[Opening RECORDS PROVIDED section]
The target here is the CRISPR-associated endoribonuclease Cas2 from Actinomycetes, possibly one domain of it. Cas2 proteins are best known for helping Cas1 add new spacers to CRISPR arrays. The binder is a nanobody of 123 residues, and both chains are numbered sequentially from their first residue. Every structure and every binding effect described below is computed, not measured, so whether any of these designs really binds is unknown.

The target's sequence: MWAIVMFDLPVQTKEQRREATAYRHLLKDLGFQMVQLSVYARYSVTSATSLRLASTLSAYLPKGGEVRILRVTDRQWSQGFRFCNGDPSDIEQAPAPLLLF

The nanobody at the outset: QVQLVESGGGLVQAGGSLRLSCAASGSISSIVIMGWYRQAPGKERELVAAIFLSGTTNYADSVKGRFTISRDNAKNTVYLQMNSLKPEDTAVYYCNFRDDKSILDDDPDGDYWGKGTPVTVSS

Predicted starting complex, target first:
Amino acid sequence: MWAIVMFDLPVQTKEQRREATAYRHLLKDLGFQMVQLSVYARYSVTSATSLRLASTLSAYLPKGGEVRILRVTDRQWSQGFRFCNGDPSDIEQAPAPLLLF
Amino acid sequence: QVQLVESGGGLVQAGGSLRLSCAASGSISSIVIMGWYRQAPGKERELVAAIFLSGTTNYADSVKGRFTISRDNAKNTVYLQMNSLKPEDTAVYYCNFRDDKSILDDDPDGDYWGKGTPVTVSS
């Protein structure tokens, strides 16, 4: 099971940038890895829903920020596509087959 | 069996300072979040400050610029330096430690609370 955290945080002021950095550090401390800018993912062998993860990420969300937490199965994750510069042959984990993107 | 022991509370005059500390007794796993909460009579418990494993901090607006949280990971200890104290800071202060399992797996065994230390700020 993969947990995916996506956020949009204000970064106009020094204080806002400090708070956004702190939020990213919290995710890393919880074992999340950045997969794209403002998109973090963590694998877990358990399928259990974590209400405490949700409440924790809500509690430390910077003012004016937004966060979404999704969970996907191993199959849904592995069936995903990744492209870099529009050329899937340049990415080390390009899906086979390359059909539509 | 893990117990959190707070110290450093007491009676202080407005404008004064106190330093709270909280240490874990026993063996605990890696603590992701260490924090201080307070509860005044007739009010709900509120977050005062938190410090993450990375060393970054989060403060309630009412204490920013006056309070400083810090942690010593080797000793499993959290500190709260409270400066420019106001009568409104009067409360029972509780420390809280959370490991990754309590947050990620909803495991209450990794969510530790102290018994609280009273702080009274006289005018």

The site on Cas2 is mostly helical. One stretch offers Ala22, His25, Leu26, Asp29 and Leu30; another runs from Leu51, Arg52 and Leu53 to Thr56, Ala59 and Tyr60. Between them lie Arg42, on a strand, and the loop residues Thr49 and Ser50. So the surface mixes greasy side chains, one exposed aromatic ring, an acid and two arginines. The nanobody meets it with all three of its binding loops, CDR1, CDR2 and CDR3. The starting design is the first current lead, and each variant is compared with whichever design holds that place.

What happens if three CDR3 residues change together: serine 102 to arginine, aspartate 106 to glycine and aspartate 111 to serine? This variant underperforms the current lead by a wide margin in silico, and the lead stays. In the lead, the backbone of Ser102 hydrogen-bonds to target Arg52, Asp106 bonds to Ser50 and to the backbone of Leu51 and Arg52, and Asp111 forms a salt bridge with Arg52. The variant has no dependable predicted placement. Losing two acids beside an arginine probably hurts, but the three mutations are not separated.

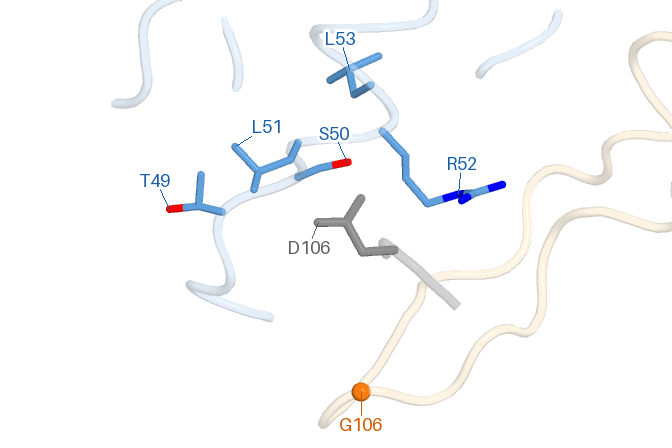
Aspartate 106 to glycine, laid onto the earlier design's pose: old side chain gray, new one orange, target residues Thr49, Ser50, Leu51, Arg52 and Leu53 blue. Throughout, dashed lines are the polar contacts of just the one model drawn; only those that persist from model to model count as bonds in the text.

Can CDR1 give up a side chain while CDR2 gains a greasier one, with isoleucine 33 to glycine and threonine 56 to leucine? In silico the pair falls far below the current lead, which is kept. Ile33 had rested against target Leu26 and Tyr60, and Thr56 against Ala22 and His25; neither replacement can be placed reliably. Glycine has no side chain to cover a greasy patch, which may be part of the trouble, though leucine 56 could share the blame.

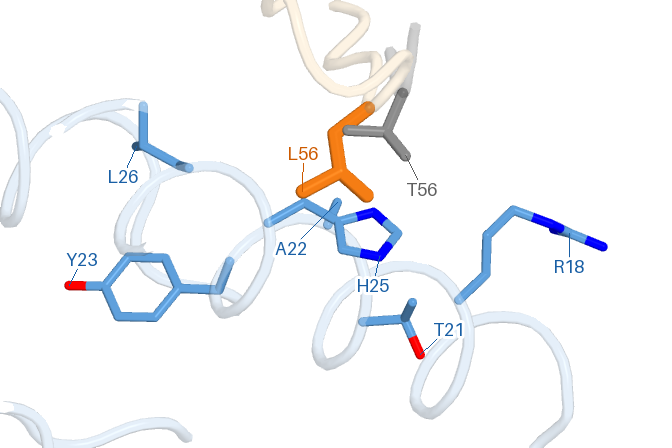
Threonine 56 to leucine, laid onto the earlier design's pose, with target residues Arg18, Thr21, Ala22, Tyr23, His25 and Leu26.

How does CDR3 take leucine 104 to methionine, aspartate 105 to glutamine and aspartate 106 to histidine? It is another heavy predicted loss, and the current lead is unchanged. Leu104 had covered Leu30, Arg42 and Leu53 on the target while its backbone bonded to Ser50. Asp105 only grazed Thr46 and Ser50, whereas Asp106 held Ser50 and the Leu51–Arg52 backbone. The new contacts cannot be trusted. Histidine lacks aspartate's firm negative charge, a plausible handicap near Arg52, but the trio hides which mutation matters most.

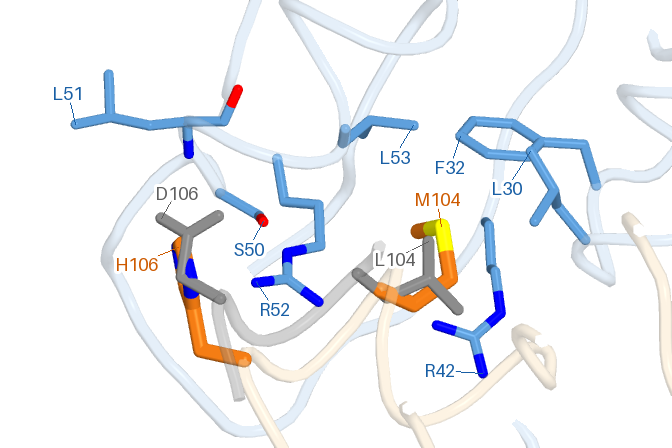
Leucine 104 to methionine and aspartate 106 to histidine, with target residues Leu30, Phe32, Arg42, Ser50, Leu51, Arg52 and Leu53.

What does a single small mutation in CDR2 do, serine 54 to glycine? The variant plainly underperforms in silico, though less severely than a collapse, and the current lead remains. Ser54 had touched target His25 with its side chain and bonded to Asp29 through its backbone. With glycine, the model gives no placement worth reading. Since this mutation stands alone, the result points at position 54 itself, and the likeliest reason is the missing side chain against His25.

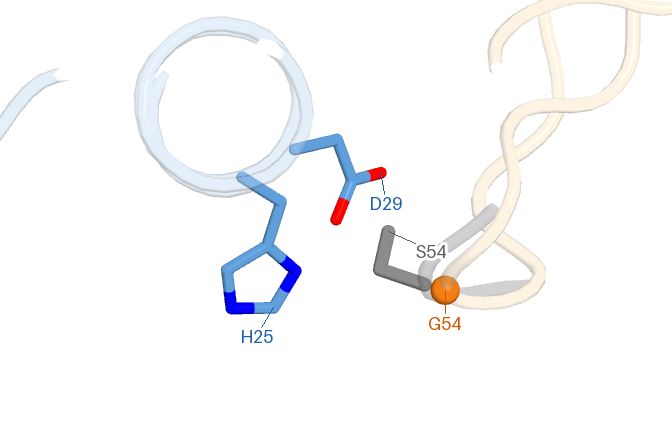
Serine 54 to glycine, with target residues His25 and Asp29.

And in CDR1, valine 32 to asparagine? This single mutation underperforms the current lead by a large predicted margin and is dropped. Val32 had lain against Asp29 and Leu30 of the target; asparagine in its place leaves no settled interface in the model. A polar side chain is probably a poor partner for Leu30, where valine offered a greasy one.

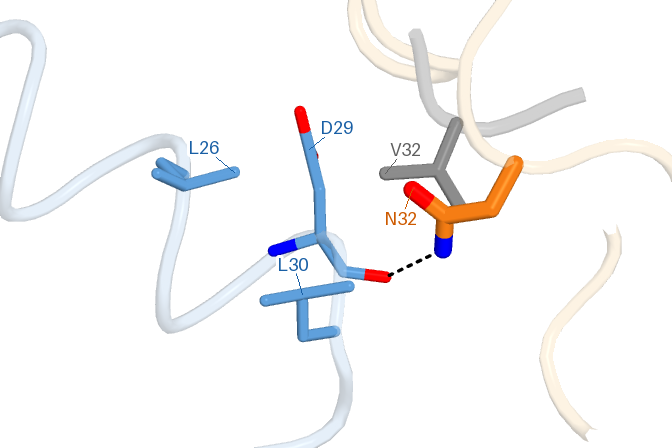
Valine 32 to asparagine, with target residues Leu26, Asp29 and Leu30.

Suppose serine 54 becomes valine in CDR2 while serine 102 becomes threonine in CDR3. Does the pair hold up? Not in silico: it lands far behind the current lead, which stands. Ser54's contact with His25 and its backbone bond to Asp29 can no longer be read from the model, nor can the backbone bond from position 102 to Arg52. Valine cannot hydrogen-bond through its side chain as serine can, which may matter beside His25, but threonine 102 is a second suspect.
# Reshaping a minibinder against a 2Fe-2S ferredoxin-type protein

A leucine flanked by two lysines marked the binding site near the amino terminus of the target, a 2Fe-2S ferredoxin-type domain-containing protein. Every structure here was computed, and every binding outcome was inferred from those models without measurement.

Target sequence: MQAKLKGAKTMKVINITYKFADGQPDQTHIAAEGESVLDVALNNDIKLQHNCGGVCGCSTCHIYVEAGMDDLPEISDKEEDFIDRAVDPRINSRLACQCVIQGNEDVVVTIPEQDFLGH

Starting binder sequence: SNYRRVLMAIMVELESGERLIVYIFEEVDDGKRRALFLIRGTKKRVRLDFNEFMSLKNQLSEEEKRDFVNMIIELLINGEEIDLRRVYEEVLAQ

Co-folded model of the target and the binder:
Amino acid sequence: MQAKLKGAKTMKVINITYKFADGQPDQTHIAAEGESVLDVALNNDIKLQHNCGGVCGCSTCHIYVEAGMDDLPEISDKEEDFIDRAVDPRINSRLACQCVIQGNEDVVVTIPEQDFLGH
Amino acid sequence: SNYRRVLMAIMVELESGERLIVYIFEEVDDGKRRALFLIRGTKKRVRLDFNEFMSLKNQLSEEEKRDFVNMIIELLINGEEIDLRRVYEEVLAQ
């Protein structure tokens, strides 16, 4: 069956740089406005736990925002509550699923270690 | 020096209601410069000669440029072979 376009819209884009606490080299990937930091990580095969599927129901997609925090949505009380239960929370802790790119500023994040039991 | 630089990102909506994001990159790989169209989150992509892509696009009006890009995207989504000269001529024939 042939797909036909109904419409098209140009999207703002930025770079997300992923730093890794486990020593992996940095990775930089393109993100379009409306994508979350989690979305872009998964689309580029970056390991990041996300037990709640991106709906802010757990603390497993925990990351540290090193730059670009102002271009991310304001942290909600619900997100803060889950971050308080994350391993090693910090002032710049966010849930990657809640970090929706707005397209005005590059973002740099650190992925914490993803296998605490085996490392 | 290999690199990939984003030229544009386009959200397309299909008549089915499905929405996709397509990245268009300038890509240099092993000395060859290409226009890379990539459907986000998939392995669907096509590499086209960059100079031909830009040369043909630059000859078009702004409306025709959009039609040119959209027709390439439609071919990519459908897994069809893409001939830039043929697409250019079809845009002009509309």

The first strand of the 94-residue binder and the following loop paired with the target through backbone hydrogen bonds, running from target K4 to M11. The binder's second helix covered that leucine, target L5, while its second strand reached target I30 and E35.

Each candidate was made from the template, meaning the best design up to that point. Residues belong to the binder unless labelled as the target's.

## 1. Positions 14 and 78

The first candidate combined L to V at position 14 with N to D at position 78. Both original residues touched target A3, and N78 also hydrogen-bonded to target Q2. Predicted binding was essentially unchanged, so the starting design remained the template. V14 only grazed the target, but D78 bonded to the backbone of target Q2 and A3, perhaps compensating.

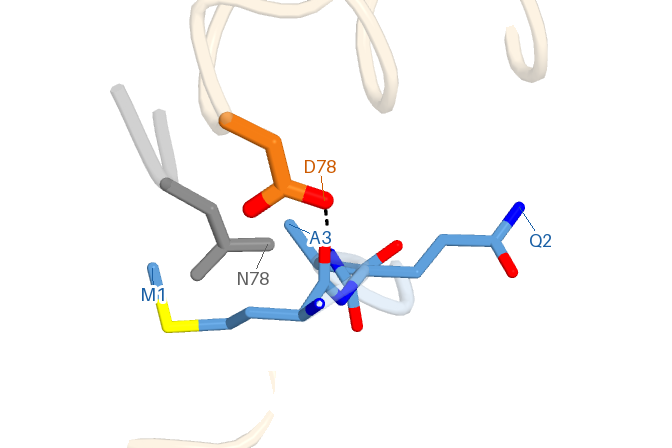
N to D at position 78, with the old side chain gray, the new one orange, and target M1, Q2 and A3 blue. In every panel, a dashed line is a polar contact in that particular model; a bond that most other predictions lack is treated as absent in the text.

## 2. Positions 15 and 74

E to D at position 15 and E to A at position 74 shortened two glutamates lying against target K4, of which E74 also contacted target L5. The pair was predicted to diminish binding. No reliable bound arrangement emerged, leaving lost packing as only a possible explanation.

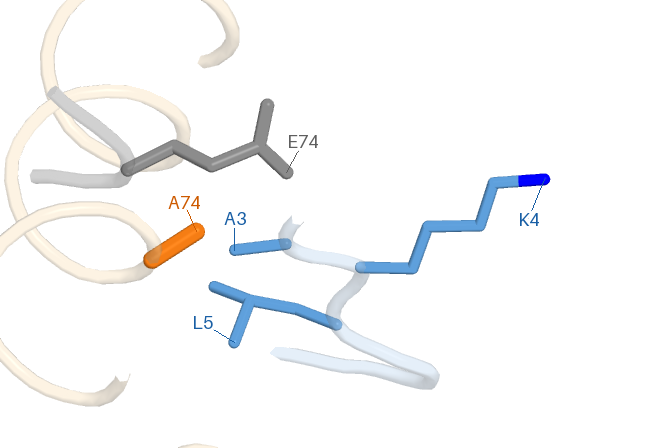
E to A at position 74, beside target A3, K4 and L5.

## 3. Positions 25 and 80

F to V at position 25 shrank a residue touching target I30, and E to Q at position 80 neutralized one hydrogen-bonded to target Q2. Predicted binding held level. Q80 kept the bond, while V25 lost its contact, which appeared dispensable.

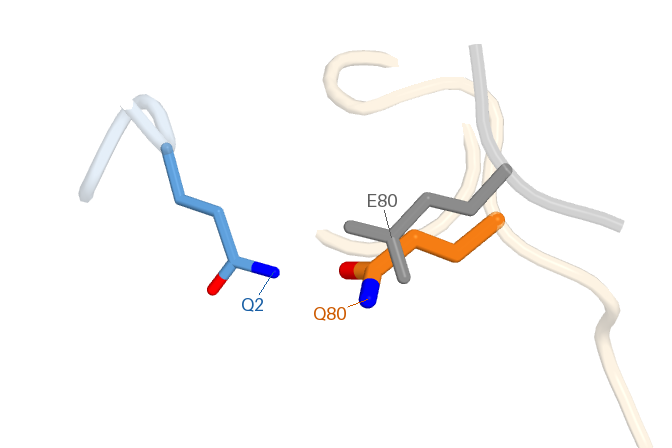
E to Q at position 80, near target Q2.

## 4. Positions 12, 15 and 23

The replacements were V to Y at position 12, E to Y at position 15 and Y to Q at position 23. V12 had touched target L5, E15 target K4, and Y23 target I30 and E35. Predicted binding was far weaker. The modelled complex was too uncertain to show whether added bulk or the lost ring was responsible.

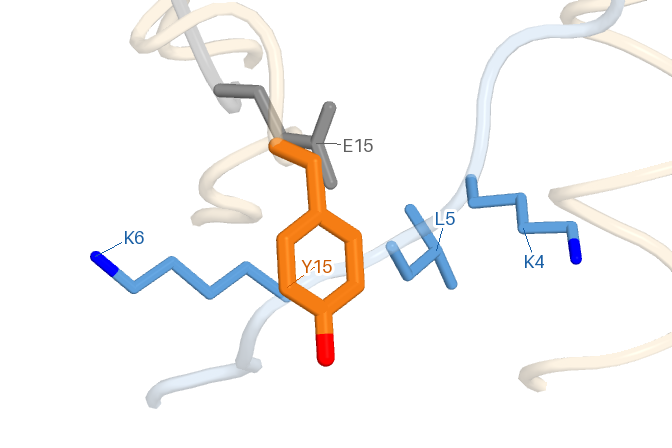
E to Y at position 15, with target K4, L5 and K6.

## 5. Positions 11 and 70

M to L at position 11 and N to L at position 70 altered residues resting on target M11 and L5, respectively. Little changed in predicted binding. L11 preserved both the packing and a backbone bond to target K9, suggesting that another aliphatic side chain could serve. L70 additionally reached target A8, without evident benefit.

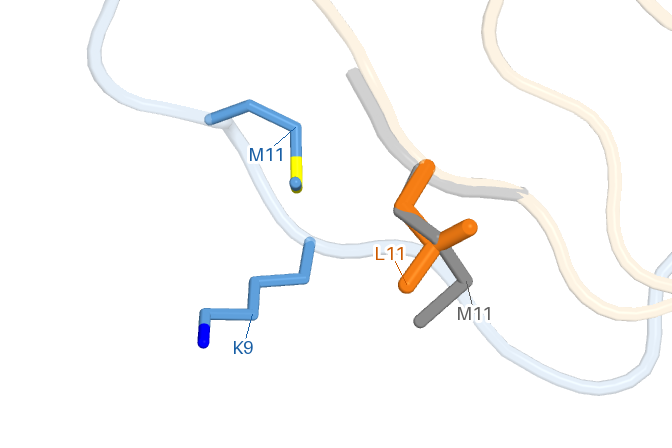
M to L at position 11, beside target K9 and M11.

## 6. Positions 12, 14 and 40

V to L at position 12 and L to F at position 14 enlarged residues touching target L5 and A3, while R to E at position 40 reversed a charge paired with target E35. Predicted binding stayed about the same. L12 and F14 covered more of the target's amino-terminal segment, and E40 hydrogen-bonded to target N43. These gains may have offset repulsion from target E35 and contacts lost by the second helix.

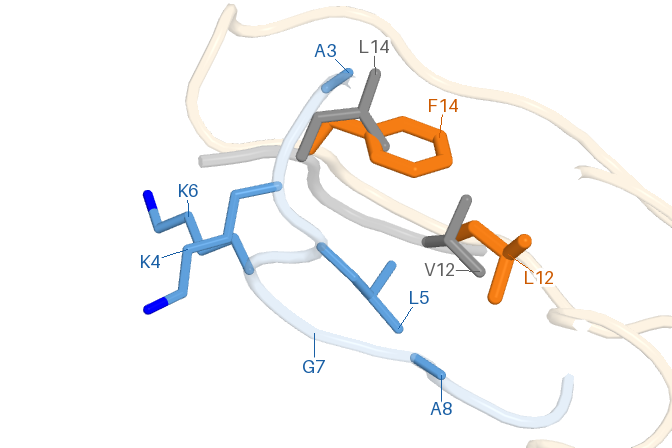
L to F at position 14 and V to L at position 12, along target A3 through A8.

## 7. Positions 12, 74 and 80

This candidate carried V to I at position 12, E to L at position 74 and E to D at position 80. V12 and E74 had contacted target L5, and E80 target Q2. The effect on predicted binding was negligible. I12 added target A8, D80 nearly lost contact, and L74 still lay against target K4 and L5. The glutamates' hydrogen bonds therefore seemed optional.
[Closing RECORDS PROVIDED section]
> _TASK DIRECTIONS_
When a line of the records has the word "complex", pick it out and copy it.

> _RESPONSE AREA_
Predicted starting complex, target first:
The replacements were V to Y at position 12, E to Y at position 15 and Y to Q at position 23. V12 had touched target L5, E15 target K4, and Y23 target I30 and E35. Predicted binding was far weaker. The modelled complex was too uncertain to show whether added bulk or the lost ring was responsible.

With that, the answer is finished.